##### Data for this exercise

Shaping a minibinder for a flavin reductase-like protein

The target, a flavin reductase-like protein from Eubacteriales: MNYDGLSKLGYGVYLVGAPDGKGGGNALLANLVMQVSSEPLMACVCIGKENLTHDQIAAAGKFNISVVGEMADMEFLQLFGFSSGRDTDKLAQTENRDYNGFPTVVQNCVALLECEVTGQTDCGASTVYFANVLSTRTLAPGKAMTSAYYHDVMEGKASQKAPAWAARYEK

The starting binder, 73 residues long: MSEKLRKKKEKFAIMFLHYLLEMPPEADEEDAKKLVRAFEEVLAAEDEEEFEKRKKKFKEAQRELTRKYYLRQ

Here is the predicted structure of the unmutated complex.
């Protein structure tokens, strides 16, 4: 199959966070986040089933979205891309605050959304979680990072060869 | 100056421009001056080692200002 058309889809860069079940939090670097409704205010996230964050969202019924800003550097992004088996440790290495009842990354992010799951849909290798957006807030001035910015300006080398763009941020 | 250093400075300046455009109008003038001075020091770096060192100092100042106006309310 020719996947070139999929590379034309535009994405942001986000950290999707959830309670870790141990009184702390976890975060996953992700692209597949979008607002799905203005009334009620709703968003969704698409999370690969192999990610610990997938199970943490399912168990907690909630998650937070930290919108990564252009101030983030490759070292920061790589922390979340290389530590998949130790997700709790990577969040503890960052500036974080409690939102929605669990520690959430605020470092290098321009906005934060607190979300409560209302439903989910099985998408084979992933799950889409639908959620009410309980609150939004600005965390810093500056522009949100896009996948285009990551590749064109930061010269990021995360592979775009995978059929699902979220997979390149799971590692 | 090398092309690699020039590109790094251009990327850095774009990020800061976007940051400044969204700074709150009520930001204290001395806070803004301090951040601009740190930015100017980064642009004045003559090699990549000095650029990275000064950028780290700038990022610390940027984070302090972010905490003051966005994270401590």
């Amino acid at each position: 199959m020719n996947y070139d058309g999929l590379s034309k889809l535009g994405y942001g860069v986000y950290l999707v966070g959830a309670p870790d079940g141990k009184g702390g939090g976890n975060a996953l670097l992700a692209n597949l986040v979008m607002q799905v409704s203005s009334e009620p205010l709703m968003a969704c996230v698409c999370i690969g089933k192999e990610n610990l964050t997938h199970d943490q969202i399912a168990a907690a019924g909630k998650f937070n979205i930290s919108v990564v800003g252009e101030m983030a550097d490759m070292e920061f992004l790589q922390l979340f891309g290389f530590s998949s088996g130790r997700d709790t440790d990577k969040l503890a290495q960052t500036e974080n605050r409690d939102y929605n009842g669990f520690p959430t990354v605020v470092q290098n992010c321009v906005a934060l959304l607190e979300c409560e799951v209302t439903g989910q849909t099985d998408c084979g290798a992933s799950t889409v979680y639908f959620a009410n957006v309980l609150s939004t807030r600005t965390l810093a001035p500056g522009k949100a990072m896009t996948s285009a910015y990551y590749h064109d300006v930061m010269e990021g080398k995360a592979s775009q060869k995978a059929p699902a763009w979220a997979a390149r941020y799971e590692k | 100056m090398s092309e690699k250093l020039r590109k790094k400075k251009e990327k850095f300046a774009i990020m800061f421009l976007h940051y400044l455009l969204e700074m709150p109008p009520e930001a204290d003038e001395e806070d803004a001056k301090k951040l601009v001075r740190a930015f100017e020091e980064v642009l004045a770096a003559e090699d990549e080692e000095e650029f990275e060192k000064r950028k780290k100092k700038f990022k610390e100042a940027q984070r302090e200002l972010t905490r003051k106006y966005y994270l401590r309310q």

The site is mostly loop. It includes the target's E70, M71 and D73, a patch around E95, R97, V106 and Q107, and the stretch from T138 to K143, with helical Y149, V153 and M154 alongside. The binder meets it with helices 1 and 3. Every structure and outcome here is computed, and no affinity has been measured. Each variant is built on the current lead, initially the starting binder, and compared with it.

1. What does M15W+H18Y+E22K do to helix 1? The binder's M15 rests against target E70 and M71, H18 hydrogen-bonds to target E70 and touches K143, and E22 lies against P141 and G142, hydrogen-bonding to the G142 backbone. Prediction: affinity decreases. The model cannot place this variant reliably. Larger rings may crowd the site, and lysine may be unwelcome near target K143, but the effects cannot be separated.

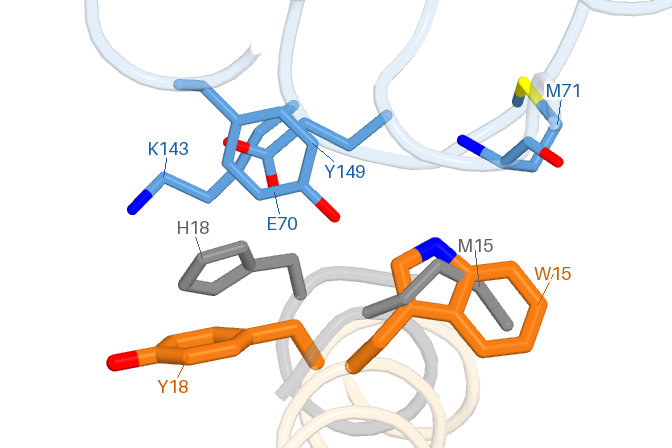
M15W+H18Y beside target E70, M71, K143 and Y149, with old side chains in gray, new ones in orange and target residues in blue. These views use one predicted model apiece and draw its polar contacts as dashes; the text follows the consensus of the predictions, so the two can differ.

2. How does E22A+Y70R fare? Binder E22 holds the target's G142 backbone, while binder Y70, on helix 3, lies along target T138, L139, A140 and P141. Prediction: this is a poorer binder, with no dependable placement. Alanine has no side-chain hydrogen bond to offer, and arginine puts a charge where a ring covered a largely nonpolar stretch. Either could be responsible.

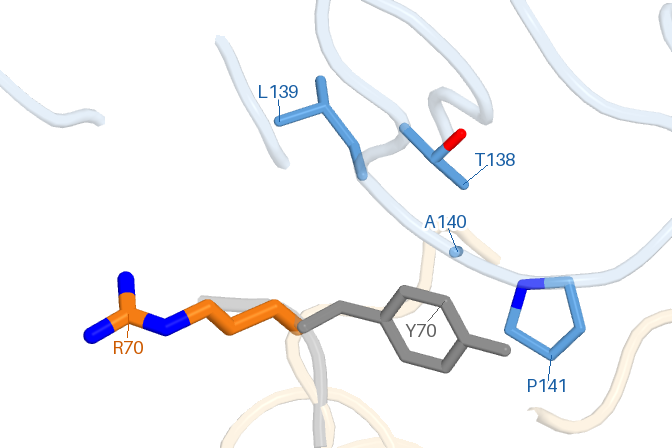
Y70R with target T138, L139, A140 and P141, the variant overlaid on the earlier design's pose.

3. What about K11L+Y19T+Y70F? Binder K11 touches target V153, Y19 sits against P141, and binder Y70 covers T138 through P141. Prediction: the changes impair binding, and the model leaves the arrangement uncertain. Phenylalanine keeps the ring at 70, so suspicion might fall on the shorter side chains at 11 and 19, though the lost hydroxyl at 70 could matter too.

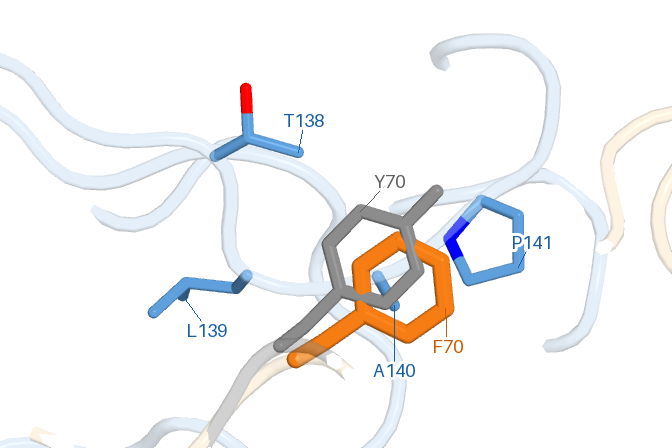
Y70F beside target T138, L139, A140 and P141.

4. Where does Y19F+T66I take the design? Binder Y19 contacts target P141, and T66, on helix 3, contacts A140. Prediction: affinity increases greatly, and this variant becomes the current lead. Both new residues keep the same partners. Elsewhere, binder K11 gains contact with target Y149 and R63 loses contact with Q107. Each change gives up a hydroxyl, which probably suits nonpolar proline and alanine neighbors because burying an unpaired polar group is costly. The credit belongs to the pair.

##########
##### Data for this exercise

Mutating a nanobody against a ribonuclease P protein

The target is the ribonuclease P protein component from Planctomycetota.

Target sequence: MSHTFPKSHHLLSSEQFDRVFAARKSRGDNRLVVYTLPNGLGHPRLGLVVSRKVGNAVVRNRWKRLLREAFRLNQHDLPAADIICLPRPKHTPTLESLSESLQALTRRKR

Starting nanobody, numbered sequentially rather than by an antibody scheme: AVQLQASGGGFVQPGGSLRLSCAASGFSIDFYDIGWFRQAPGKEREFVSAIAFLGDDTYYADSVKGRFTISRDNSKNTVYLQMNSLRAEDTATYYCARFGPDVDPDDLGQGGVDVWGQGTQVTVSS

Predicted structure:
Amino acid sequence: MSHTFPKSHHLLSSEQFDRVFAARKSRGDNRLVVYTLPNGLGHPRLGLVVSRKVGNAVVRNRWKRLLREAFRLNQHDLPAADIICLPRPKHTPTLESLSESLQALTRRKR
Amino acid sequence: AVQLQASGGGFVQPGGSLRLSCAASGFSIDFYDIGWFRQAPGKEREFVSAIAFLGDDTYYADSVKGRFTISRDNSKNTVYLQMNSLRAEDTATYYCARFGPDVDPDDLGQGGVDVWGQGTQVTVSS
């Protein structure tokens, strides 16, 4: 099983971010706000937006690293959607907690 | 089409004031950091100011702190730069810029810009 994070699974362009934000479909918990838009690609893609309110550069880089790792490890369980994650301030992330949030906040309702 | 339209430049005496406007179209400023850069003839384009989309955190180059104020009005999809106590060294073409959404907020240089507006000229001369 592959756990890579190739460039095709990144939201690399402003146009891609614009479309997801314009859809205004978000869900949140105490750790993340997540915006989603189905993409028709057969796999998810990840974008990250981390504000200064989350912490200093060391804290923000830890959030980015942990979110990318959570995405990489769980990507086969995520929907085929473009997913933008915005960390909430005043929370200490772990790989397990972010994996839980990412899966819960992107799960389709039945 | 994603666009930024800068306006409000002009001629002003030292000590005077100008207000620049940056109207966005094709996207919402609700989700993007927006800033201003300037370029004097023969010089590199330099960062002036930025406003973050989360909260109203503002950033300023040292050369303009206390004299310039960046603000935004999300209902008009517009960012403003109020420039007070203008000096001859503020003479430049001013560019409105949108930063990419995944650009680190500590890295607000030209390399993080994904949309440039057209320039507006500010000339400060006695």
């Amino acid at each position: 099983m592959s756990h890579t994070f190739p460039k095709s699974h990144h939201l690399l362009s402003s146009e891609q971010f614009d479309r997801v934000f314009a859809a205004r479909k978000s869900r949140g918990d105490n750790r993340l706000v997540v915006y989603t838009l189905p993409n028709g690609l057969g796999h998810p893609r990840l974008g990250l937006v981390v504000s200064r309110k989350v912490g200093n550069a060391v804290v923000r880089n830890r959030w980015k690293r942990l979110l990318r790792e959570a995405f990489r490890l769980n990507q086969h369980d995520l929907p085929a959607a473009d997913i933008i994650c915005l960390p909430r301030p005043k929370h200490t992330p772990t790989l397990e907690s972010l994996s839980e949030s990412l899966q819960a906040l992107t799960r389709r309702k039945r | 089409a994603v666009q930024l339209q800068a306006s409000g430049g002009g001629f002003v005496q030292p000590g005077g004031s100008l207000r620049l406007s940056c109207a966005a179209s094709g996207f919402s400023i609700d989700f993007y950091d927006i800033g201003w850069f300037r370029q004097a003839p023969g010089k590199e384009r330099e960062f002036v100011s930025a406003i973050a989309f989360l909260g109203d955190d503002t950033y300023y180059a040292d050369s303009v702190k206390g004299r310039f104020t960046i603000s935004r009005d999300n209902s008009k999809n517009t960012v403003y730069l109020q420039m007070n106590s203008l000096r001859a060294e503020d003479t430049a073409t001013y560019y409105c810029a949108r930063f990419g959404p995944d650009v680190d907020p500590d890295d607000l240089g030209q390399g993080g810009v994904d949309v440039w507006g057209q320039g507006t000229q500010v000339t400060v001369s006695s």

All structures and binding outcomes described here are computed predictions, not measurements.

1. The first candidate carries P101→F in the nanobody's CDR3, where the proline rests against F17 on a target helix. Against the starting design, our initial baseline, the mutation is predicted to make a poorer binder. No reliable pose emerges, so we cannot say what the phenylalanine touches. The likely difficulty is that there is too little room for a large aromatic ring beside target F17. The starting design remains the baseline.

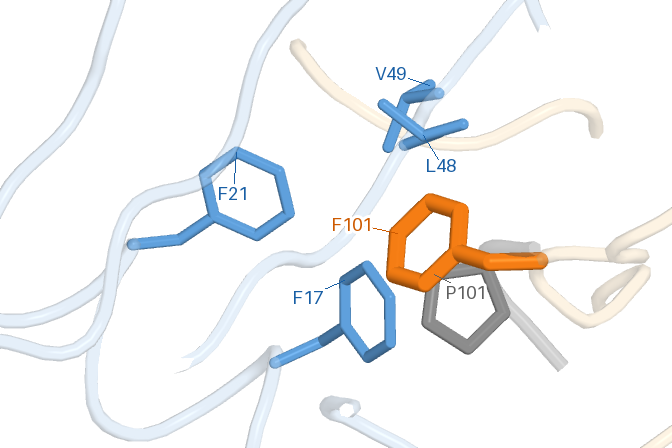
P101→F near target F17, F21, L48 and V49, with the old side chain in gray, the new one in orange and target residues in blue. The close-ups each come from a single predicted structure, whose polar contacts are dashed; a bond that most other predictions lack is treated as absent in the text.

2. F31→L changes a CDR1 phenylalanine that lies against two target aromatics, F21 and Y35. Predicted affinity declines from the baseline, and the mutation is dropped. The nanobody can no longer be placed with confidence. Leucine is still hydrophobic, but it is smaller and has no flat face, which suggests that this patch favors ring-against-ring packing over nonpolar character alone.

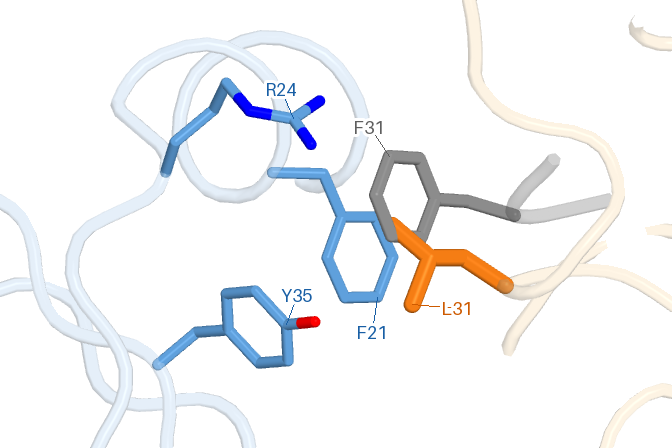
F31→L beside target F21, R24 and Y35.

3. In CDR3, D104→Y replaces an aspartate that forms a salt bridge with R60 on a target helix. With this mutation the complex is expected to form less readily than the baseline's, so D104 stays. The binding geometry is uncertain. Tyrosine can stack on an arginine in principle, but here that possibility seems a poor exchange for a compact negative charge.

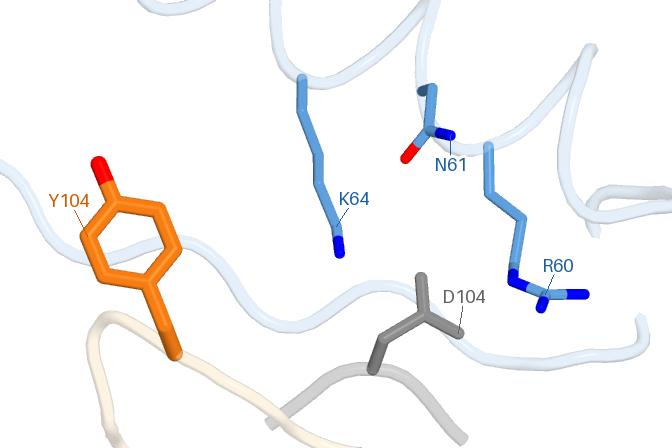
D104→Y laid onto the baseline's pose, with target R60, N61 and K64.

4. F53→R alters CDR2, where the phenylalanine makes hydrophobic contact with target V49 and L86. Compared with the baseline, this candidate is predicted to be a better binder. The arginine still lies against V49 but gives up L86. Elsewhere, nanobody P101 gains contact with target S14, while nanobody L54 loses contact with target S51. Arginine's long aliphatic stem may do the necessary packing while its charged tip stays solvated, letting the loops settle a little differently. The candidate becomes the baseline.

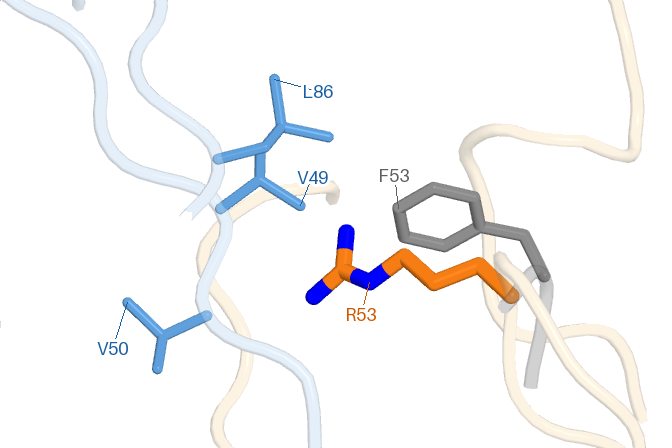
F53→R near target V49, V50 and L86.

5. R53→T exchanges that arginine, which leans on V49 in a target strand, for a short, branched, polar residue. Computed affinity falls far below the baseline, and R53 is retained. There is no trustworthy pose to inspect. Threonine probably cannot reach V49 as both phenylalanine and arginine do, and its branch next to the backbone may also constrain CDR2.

##########

» **What the task requires**: Beginning at the line above with "Shaping a minibinder" and finishing at the line with "Here is the", return each line exactly and return nothing else.

» **Answer below**:
Shaping a minibinder for a flavin reductase-like protein

The target, a flavin reductase-like protein from Eubacteriales: MNYDGLSKLGYGVYLVGAPDGKGGGNALLANLVMQVSSEPLMACVCIGKENLTHDQIAAAGKFNISVVGEMADMEFLQLFGFSSGRDTDKLAQTENRDYNGFPTVVQNCVALLECEVTGQTDCGASTVYFANVLSTRTLAPGKAMTSAYYHDVMEGKASQKAPAWAARYEK

The starting binder, 73 residues long: MSEKLRKKKEKFAIMFLHYLLEMPPEADEEDAKKLVRAFEEVLAAEDEEEFEKRKKKFKEAQRELTRKYYLRQ

Here is the predicted structure of the unmutated complex.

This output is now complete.